Understanding our food is primarily about understanding ourselves.  Food is cultural, food is historic, and food is at the essence of being.  We really are what we eat. Food preservation ranks high on the list when it comes to honesty in health.  Fundamental for the future of a vigorous society and the salubrious individual, both of which labor to make the other complete, home food preservation is synonymous with well-being.

Food preservation speaks to us from two very important perspectives.  One is the preservation of food integrity, by understanding what goes into the food we eat and thus returning to a holistic “real food” diet.  Such way of life dictates that eggs and milk should be whole and fresh, beef should be grass-fed and orange juice should be raw.  Despite imitation being the trademark of industrial food, we are beginning to see a shift in consumerist thinking – a revolution in the way we shop, approach our food, eat and live.  Post-modernism drives transparency, to put the control back in the hands of the consumer.  Understanding our food, by way of our ancestral heritages, reconnecting with the earth, and rooting out greater wisdoms and peace found at the heart of holistic living, is where we can reclaim the thrust of our livelihood.  This growing awareness about food processing, handling, and packaging has created a rising demand for real, natural unprocessed food, the best of which can be made right in our very own kitchen.

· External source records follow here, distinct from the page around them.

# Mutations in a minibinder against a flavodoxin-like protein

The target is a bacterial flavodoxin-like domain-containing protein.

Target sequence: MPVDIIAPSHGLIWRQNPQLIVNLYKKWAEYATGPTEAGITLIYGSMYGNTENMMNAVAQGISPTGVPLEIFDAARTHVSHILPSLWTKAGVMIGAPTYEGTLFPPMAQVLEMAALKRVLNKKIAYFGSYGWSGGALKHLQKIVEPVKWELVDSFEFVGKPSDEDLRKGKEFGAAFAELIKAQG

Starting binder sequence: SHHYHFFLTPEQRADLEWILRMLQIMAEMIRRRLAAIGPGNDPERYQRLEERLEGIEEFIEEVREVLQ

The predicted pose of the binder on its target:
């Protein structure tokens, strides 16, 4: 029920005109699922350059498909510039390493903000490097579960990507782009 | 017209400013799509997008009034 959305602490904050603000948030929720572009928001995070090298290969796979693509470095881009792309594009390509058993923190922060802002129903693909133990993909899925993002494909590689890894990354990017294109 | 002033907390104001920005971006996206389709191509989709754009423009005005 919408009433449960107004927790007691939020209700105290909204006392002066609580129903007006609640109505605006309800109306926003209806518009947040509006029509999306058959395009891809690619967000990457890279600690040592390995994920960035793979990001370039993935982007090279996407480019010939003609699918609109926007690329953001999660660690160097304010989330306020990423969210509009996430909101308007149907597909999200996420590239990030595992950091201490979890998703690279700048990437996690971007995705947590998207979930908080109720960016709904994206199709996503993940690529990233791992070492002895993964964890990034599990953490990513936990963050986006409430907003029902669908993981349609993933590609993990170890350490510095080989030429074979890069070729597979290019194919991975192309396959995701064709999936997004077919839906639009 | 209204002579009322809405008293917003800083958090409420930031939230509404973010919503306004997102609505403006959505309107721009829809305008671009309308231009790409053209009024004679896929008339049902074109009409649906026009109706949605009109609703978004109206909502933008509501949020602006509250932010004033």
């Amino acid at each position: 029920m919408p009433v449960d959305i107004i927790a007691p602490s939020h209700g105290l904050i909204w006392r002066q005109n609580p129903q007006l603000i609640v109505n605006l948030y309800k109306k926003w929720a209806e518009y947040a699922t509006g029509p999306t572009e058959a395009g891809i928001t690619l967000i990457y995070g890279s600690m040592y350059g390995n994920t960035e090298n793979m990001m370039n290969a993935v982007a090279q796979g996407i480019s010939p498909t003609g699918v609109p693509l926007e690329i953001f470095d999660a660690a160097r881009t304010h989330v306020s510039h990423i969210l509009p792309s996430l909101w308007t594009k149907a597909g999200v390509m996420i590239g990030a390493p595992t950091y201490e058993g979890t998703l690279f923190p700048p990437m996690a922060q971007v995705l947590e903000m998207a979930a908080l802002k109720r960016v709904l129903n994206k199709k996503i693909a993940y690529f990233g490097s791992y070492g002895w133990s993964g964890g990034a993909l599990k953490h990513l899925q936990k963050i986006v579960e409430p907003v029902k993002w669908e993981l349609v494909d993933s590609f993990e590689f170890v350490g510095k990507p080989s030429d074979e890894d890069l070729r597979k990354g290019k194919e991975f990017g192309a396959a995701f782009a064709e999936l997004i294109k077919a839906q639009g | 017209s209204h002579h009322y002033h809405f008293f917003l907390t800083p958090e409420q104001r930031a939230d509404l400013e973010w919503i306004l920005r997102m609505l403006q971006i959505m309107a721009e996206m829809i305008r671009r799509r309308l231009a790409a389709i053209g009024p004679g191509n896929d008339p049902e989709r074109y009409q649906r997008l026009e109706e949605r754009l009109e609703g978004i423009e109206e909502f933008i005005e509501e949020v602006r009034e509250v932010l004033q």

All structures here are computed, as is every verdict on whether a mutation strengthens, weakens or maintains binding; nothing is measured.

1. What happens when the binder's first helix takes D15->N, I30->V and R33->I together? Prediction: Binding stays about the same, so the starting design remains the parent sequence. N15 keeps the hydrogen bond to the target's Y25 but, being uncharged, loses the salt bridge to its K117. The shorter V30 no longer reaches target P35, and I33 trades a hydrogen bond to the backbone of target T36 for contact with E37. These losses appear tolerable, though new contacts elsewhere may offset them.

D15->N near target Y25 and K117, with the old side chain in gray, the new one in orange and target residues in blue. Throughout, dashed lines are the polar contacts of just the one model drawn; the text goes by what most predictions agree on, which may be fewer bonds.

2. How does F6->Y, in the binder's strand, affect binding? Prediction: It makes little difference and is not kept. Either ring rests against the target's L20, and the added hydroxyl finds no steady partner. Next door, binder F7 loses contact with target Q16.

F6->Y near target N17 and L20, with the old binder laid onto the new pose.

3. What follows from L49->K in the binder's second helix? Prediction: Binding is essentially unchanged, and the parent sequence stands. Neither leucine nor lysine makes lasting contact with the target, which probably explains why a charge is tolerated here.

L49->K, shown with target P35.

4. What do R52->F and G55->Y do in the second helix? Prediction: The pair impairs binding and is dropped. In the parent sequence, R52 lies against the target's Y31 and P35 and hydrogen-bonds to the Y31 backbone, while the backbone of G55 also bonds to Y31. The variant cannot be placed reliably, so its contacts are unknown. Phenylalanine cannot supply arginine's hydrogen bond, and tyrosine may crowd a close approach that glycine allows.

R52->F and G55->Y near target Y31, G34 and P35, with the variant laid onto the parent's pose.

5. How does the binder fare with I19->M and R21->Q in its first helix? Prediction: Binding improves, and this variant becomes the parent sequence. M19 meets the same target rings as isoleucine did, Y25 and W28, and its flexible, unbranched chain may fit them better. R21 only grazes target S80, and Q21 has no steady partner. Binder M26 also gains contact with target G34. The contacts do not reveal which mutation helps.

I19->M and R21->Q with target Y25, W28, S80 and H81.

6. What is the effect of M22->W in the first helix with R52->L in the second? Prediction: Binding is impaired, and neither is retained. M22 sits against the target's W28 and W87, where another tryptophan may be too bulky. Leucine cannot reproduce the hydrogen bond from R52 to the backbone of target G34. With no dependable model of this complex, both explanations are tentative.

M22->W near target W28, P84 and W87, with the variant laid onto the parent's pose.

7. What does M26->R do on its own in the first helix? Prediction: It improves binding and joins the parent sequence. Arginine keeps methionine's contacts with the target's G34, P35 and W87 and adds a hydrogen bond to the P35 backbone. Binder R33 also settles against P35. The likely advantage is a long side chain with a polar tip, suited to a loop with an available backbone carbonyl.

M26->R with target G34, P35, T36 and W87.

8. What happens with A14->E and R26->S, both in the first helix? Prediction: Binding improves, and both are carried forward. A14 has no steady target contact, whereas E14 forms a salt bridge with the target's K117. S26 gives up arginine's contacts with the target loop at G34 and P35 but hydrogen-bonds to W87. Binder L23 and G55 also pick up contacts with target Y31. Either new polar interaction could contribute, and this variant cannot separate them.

The second equally important perspective on food preservation is the sheer reality of economy and convenience.  Preserving our own food, (whether grown in our private gardens, taken straight from the farmer’s hands, or off the shelves of the local supermarket), means one can have access to many variety of food throughout the seasons, without having to have it shipped thousands of miles.  Moreover, if economies must be made, preserving our own food helps to relieve food budgets.

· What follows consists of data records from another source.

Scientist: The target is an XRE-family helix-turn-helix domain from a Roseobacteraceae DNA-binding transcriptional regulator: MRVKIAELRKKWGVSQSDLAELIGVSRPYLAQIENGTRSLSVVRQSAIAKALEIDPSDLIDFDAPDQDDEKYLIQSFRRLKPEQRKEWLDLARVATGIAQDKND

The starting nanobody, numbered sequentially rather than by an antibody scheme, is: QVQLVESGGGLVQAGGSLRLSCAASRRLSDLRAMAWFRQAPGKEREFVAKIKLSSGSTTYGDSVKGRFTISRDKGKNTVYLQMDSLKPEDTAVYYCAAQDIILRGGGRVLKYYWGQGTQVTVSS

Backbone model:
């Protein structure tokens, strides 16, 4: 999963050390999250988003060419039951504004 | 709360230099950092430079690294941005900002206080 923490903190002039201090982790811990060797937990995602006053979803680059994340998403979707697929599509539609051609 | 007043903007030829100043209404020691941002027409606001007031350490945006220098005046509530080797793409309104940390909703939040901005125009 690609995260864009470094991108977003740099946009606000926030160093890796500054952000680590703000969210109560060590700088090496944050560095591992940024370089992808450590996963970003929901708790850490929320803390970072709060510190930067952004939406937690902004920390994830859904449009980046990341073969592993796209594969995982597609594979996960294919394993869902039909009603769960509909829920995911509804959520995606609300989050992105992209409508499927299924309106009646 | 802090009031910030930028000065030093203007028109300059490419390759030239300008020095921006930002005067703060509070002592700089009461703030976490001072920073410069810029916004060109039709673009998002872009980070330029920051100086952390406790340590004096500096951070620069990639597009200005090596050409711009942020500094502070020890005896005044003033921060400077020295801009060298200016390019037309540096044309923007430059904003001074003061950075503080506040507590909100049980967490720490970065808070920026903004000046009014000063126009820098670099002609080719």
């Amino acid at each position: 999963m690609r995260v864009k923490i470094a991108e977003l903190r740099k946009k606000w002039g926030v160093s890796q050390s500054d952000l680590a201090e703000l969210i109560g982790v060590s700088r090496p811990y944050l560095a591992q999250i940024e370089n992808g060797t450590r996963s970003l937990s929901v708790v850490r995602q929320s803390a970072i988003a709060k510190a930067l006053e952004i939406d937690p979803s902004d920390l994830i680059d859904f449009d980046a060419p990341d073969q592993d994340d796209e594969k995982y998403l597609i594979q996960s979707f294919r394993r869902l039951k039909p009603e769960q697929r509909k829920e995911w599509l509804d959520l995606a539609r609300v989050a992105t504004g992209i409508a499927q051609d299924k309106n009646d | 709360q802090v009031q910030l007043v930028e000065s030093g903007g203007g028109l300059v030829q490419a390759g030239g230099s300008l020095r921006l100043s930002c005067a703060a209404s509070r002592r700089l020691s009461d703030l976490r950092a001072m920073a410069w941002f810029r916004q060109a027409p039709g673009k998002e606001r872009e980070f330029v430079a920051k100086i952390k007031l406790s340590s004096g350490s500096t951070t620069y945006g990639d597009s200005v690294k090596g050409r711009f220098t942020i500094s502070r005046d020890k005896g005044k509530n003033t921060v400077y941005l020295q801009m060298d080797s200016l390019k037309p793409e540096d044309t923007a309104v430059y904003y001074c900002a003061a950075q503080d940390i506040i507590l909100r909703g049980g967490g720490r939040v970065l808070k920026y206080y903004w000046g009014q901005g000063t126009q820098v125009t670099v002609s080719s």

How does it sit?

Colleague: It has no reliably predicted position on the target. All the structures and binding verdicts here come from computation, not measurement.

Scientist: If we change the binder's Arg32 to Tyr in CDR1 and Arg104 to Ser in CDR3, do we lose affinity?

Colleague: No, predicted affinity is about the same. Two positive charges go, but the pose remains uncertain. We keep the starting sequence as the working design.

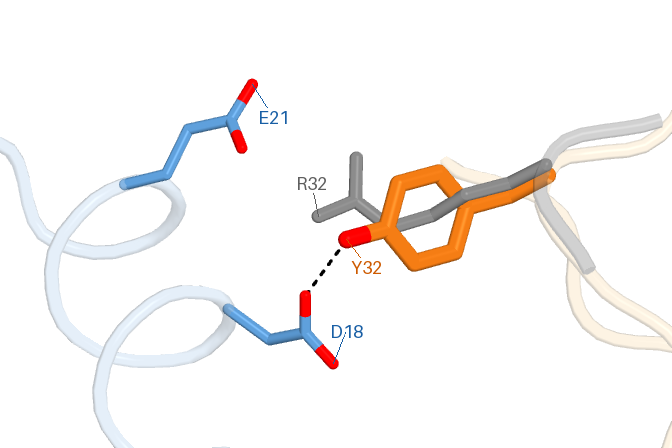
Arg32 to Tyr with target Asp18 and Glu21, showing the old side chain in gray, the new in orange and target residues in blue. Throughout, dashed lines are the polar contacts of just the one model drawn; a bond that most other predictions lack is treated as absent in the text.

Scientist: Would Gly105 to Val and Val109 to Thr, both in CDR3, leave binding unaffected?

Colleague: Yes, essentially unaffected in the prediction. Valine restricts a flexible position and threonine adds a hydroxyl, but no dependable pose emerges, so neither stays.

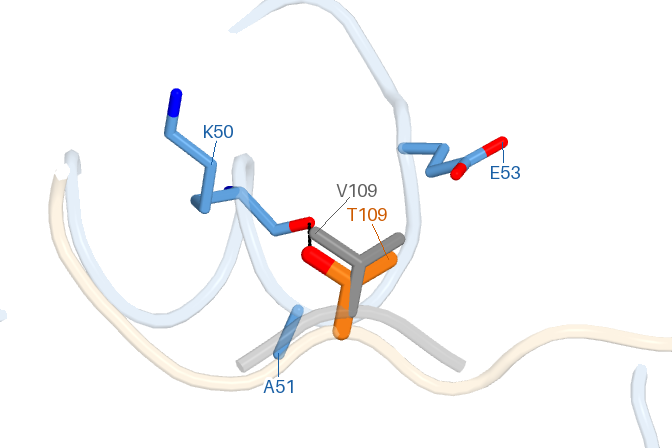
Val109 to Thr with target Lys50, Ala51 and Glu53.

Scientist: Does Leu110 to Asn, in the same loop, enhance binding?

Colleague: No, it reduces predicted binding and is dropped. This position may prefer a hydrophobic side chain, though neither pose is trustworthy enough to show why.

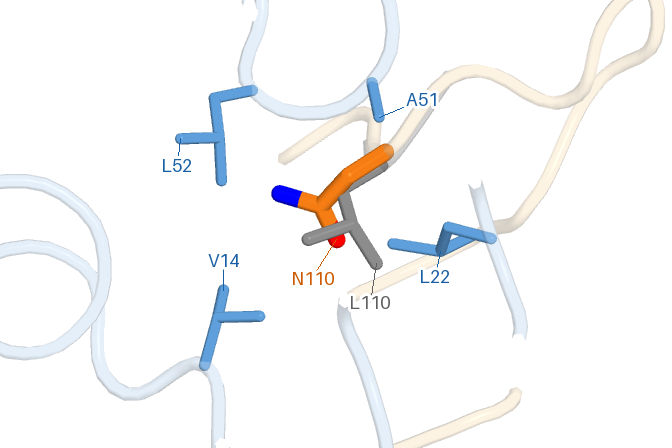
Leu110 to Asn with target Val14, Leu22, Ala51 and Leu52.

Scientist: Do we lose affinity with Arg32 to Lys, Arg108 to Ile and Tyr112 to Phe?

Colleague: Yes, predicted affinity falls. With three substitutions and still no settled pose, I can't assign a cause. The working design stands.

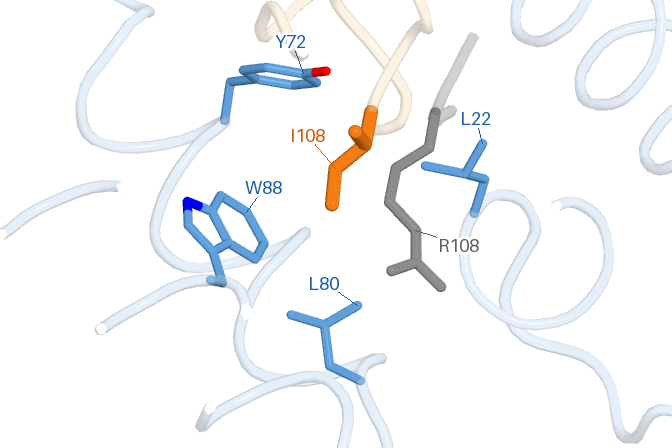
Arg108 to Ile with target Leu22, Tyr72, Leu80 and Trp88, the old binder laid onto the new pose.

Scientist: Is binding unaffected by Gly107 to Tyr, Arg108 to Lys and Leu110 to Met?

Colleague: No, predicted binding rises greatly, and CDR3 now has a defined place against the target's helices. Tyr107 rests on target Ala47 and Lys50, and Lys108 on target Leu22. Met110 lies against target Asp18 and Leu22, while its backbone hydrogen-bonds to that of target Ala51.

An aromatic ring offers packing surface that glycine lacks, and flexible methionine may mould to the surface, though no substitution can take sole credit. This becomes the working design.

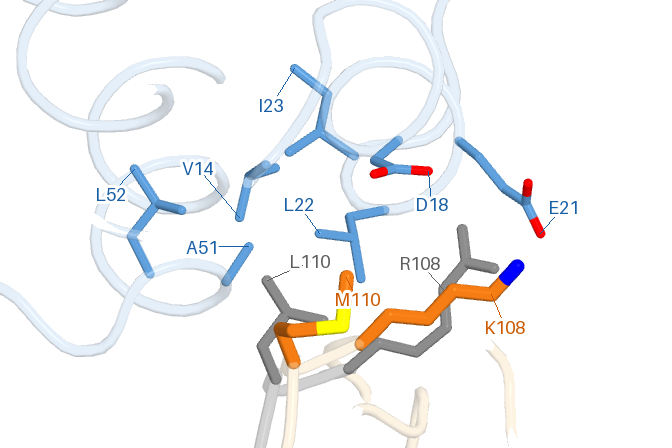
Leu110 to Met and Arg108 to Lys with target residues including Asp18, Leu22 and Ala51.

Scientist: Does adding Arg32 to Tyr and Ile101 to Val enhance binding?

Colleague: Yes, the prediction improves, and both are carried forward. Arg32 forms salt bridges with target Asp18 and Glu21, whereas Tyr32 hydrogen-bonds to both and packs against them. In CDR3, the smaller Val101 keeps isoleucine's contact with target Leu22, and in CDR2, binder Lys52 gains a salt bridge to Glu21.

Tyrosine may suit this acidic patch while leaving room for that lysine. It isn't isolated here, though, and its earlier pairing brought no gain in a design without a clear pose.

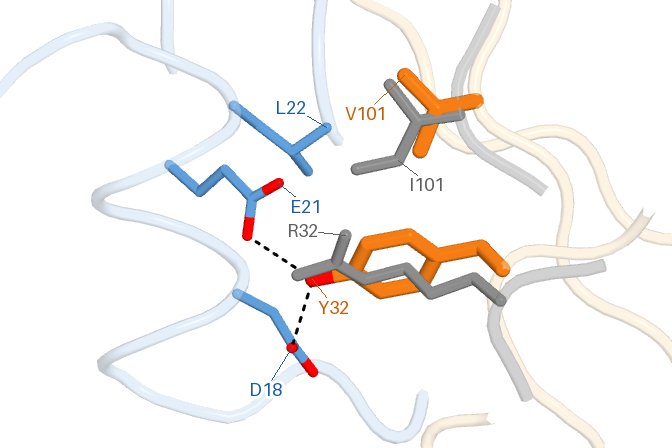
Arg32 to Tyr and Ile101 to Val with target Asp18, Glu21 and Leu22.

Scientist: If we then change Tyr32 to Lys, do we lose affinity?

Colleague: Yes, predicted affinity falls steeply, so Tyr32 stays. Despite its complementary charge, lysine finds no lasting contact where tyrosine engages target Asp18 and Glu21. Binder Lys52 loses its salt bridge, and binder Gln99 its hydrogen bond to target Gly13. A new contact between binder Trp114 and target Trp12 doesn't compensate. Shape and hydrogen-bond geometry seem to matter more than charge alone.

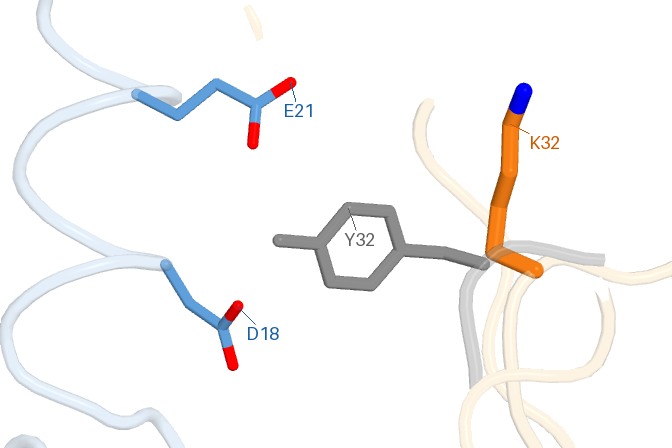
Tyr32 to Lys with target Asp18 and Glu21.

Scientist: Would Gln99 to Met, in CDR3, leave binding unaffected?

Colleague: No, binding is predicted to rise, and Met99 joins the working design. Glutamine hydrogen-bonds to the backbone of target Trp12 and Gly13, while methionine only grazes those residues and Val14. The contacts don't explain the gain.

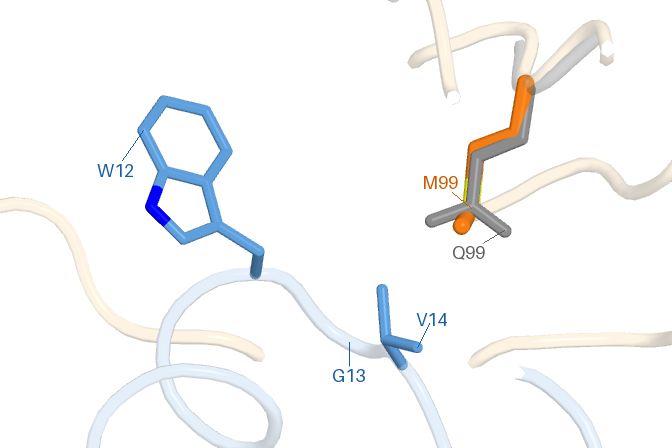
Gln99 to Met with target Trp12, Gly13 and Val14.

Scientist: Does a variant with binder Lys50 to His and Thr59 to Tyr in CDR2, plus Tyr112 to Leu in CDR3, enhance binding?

The deeply romantic and equally thrilling imagery that accompanies notions of real food, organic, environmental, and homemade, seems to come from nostalgia of a simpler life: what raw, hole, real food can actually come to represent.  Living off the land is no longer a poor man’s lot, but is something of a luxury, as if growing one’s own tomatoes is in itself, a kind of rite of passage and picking wild berries to make family jams and preserves is some great unprecedented victory.  In a way, they are just that.  Each time we chose to produce, cook, and preserve our own food we are triumphing over the comprehensive industrial food system, taking that emancipating rite of passage from ignorance to cognizance, repression to self-governance.  However while the luxury of real food is synonymous with peaceful existence, it becomes a luxury many of us must make room to provide.  The days of frozen-dinners, ravioli-in-a-can, pizza pops and fruit roll-ups are numbered. One can freeze, ferment, can, dry or even vacuum seal vegetables, herbs, fruits, meats and grains. Dehydrating, smoking, sun-drying, air-drying and baking are all forms of food preservation that can easily be done at home.  The revolution starts right in our own kitchen and is carried by the work of our freezers, jars, pressure cookers, crocks, dehydrators, juicers, stovetops and ovens.

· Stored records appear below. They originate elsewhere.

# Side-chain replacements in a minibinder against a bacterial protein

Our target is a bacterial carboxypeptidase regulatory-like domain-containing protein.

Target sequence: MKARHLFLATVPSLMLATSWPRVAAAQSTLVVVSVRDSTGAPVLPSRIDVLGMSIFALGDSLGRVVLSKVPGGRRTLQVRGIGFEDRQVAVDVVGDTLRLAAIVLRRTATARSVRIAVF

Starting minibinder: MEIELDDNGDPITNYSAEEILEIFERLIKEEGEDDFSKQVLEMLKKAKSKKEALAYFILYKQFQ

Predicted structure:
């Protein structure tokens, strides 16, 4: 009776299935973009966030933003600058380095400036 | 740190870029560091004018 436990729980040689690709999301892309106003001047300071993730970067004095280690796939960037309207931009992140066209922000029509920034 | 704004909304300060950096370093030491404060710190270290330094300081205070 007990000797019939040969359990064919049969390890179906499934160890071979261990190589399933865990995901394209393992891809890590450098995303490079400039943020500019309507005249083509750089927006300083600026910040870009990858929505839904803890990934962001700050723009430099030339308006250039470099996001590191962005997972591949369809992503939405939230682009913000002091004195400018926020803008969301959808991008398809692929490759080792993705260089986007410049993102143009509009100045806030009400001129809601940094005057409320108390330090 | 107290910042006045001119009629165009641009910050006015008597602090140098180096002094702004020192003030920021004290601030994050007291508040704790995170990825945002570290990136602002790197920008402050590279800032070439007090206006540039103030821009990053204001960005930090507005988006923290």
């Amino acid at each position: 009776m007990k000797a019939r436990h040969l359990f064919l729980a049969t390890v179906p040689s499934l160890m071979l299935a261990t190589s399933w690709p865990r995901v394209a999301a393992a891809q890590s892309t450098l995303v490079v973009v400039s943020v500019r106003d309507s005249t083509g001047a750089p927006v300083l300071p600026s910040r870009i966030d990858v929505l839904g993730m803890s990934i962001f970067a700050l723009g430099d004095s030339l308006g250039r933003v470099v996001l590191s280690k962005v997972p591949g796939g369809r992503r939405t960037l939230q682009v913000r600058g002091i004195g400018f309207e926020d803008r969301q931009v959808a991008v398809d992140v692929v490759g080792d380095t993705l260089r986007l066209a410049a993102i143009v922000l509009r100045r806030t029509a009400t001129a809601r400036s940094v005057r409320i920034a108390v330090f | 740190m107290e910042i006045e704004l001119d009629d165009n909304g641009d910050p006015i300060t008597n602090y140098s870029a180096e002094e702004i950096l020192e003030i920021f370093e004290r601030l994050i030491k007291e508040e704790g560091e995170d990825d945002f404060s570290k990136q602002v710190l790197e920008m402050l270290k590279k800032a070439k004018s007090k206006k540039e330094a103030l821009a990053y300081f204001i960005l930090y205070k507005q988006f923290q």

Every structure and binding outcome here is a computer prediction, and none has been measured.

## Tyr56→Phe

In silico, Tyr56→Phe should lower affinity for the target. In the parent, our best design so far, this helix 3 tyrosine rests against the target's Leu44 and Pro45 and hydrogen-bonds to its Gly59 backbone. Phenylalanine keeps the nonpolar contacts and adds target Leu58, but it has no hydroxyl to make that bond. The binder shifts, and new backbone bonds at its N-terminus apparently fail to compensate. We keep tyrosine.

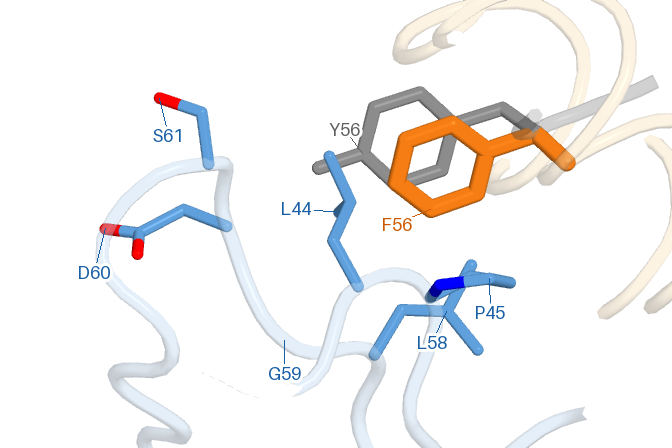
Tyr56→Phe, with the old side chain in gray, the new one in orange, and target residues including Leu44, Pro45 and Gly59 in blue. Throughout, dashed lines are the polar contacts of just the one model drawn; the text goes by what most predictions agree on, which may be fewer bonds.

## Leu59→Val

There is a something profoundly satisfying about enjoying the fruits of one’s own labor, (quite literally).  Perhaps it reminds us that personal creation is integral to self-conception and peace, whereby food is the projection of one’s identity.  While the industrial food system seems to expropriate the integrity of humanity by devaluing, and externalizing the individual, a necessary return to natural, holistic food and home food preservation, transcends food from being a commodity of monetary exchange, to the priceless product of one’s own labor.  Let your food speak for you.